The conflicted craziness that observes our current cultural and societal reality tears at the heart and mind from time-to-time. Today, being pointed to one of Einstein’s writings, I picked the following that resonates with a strong value I hold dear.
The really valuable thing in the pageant of human life seems to me not the political state, but the creative, sentient individual, the personality; it alone creates the noble and the sublime, while the herd as such remains dull in thought and dull in feeling.
Reading further, his lifetime having witnessed the worst of man’s nightmares and tragedies, including his own hand involved with creating a force of such destructive power, Albert Einstein shares a perspective that he holds passionately. He is not alone.
“This topic brings me to that worst outcrop of herd life, the military system, which I abhor… This plague-spot of civilization ought to be abolished with all possible speed. Heroism on command, senseless violence, and all the loathsome nonsense that goes by the name of patriotism — how passionately I hate them!
In American Beauty, Kevin Spacey narrates his story.

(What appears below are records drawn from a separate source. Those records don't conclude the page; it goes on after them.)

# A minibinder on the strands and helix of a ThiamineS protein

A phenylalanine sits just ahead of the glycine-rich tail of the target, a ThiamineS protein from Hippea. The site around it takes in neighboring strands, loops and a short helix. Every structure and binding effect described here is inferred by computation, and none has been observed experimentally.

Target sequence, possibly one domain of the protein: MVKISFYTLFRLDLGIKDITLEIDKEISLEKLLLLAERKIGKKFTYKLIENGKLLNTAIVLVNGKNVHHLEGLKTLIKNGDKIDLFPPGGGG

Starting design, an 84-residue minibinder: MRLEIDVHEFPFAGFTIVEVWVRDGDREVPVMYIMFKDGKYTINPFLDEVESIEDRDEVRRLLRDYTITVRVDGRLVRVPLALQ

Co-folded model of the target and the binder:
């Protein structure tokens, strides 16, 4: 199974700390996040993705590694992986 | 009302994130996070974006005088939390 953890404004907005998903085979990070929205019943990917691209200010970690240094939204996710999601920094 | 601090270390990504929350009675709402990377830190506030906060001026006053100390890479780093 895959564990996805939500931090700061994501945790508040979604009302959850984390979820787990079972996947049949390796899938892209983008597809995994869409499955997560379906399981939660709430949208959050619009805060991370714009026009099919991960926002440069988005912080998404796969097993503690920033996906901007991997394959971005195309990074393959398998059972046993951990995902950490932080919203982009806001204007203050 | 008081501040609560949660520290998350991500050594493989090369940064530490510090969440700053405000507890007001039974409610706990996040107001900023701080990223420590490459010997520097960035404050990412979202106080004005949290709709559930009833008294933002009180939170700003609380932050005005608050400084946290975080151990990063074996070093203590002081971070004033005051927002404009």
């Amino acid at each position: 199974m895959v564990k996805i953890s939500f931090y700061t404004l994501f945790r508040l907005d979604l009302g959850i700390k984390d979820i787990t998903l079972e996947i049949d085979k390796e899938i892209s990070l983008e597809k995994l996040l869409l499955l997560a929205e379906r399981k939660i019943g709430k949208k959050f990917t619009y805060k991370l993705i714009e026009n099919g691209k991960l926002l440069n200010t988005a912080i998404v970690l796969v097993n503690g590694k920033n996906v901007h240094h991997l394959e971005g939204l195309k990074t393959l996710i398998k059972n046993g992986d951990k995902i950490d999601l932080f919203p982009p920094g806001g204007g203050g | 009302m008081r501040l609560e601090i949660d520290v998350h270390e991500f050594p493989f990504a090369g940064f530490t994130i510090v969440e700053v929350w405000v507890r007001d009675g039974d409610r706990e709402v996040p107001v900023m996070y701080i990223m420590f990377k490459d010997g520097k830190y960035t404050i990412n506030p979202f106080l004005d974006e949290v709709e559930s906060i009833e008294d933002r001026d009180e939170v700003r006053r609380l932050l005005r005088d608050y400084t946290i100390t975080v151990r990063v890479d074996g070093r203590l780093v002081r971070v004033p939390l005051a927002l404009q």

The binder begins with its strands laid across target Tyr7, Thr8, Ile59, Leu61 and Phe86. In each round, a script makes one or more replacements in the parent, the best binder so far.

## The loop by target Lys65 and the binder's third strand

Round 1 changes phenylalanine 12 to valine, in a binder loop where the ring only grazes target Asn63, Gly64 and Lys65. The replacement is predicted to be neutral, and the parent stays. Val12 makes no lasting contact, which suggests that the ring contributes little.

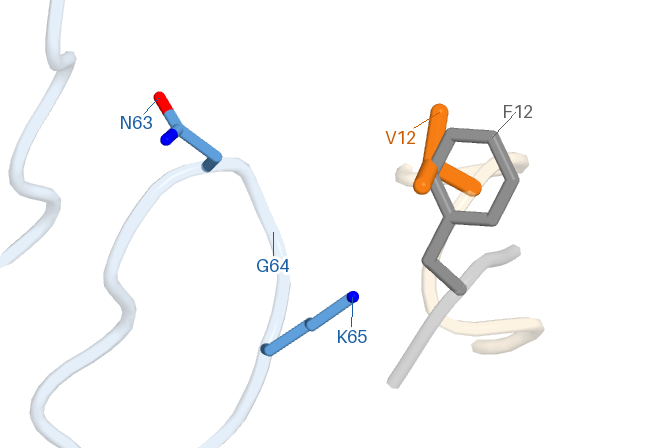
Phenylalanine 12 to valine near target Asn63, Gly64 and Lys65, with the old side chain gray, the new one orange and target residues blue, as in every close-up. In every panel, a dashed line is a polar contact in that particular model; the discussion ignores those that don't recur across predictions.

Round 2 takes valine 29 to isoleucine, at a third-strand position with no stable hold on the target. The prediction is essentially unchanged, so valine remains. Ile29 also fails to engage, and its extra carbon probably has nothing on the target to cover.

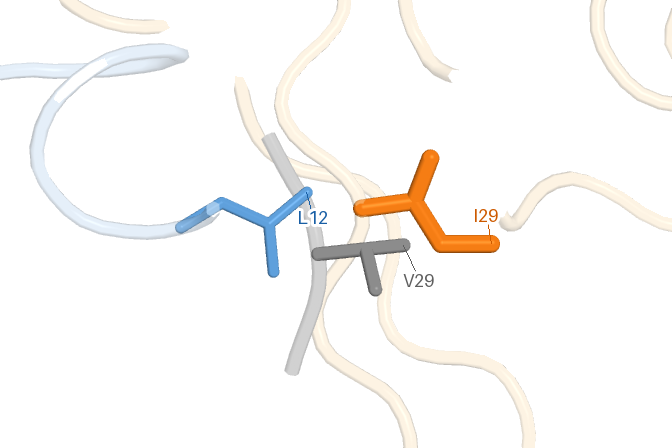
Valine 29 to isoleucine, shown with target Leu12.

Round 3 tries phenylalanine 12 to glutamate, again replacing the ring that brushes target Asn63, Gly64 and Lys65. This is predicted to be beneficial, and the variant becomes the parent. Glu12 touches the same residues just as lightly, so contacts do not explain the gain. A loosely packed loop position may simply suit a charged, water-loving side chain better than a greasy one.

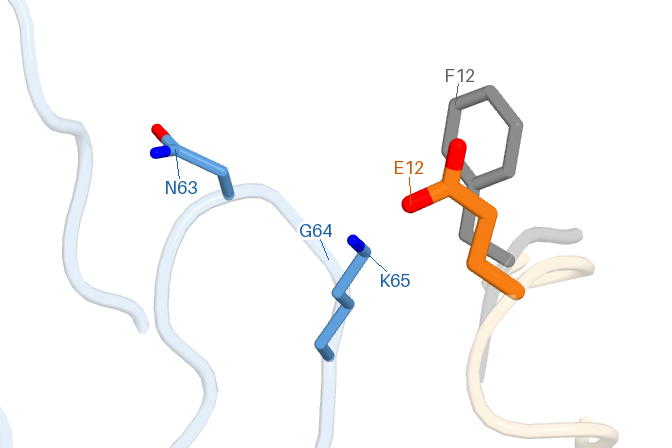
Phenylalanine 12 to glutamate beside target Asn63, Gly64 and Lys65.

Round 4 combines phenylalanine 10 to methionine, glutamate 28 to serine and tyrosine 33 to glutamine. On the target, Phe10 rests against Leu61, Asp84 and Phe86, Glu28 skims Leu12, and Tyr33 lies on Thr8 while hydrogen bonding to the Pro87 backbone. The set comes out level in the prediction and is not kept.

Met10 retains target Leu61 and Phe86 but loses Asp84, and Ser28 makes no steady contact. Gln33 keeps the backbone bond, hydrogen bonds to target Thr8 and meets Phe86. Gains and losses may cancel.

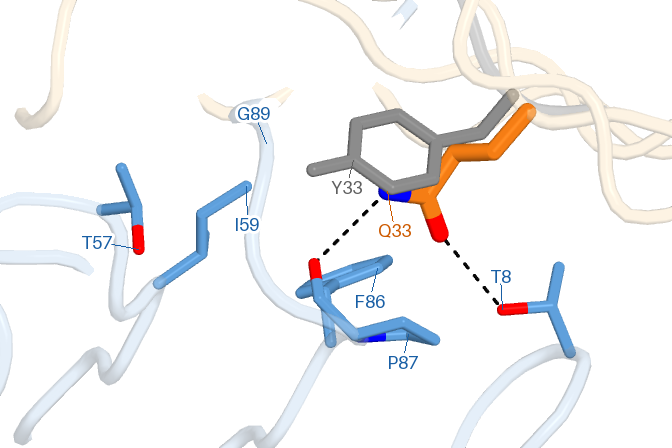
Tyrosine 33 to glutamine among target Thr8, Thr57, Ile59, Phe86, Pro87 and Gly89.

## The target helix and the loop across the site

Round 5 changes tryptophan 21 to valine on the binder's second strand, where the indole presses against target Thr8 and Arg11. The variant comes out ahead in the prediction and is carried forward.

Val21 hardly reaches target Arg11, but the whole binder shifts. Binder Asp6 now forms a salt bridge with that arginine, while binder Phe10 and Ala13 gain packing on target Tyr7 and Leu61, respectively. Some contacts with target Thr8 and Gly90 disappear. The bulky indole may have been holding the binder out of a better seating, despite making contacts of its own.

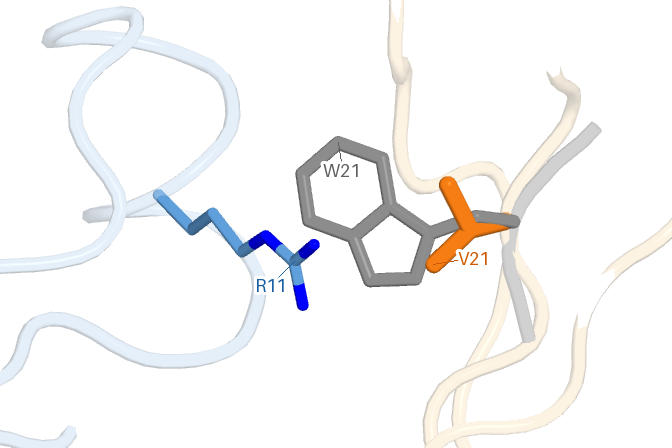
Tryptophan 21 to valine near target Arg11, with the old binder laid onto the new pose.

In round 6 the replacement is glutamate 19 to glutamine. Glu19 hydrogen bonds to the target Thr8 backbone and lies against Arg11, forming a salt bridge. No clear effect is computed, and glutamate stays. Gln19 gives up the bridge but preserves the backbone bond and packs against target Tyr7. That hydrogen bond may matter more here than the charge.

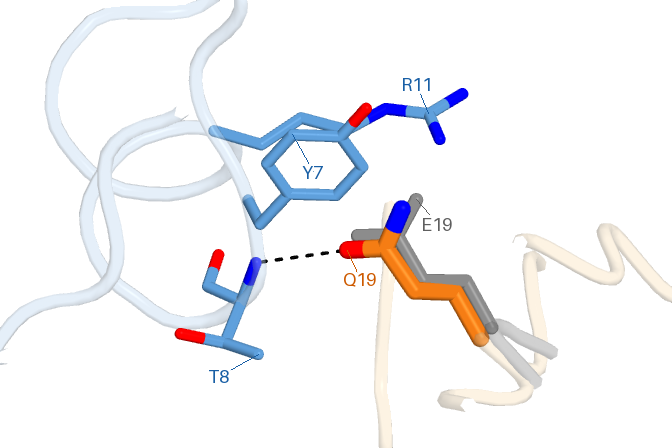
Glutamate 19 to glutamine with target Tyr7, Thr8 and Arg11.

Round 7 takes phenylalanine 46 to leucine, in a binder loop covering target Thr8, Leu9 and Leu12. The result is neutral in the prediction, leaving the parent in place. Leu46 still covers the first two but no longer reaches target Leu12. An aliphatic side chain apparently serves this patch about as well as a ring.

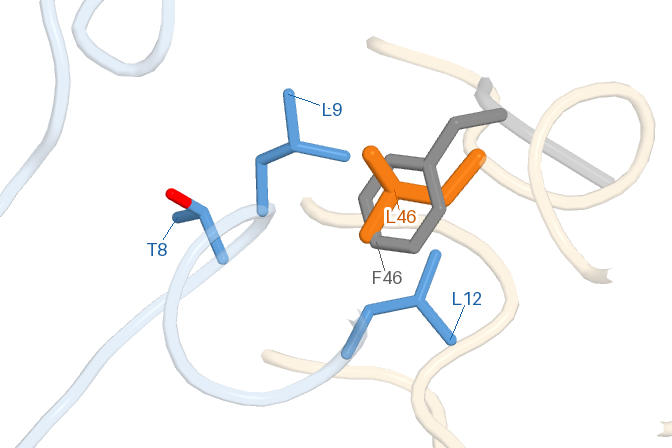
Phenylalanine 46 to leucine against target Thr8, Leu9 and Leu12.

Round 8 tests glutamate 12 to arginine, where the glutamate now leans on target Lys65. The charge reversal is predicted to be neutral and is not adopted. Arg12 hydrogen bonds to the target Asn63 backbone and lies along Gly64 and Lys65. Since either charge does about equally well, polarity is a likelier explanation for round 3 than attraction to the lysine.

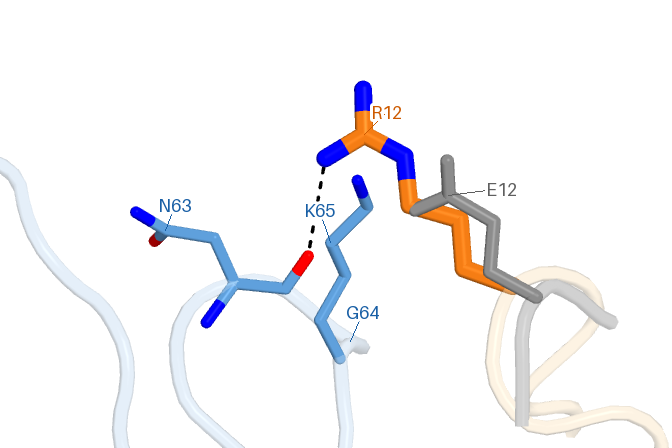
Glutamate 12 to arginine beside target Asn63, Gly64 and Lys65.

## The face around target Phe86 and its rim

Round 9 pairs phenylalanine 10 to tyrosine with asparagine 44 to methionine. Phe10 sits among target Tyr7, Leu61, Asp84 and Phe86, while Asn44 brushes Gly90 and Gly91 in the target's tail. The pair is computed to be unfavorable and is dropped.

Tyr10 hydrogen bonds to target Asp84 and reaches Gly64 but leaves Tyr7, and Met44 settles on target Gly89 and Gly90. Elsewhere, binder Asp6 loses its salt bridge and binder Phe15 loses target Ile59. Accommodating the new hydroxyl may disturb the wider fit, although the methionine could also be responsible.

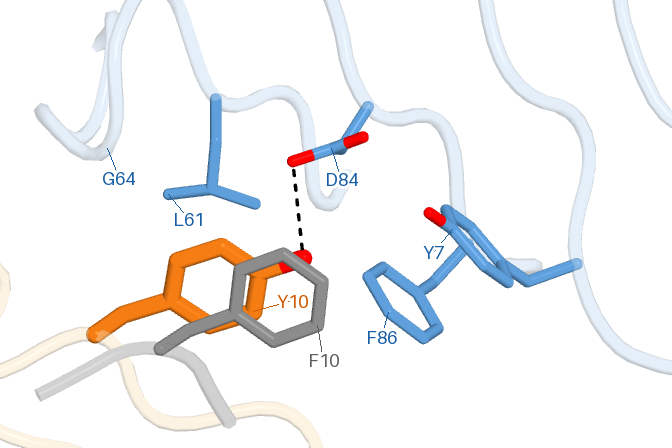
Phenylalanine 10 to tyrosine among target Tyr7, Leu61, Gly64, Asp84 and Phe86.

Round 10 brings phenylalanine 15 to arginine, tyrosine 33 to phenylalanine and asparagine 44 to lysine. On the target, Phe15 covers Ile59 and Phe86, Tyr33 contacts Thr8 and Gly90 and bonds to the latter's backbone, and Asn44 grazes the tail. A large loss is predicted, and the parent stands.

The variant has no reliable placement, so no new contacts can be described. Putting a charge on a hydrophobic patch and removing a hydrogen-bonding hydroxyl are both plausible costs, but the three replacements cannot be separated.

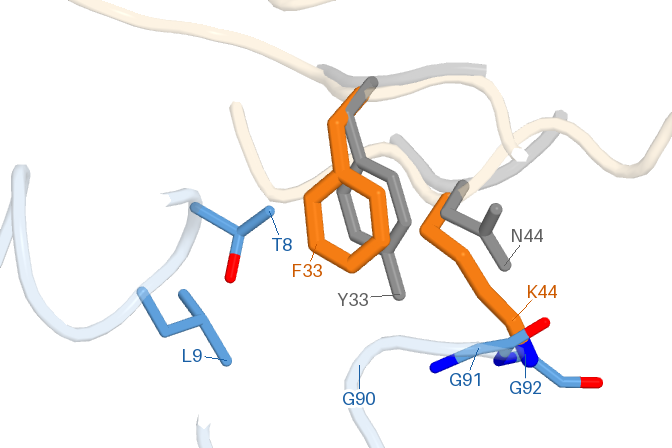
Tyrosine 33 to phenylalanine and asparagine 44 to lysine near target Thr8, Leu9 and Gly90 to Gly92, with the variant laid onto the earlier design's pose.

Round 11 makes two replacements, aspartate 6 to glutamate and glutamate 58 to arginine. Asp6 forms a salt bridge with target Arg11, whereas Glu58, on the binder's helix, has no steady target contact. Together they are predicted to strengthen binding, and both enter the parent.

Upon his death, his narration describes a perspective and overwhelming sensation that life is so beautiful that it causes his heart to feel ready to burst.
For some reason, reading the following excerpt, I feel as though this is a piece of the mystery shared by Einstein that has also given me experiences of similar nature.
“The most beautiful experience we can have is the mysterious. It is the fundamental emotion that stands at the cradle of true art and true science. Whoever does not know it and can no longer wonder, no longer marvel, is as good as dead, and his eyes are dimmed. It was the experience of mystery — even if mixed with fear — that engendered religion. A knowledge of the existence of something we cannot penetrate, our perceptions of the profoundest reason and the most radiant beauty, which only in their most primitive forms are accessible to our minds: it is this knowledge and this emotion that constitute true religiosity. In this sense, and only this sense, I am a deeply religious man… I am satisfied with the mystery of life’s eternity and with a knowledge, a sense, of the marvelous structure of existence — as well as the humble attempt to understand even a tiny portion of the Reason that manifests itself in nature.”
I’ve struggled for years with religions, new age, spirituality, and whatever the Truth is supposed to represent. After years of toil, exploration, delving through the inner and outer as described by Einstein in his own reflections, I’ve reached much the same conclusion. I believe today we have access to more insight from science than was available to him, though I suspect his intimacy with the subject has him standing on far more solid ground with faith and the art of living faith than most in society today.
There is always so much more…
Lester Burnham, narrating his observations after death in the final moments of the film, American Beauty, says,
I guess I could be pretty pissed off about what happened to me, but it’s hard to stay mad when there is so much beauty in the world.
Sometimes I feel like I’m seeing it all at once and it’s too much. My heart fills up like a balloon that’s about to burst. And then I remember to relax, and stop trying to hold onto it, and then it flows through me like rain and I can’t feel anything but gratitude for every single moment of my stupid little life.
You have no idea of what I’m talking about I’m sure. But don’t worry, you will some day.
Do you have the courage to let go, to flow, and to grow in gratitude?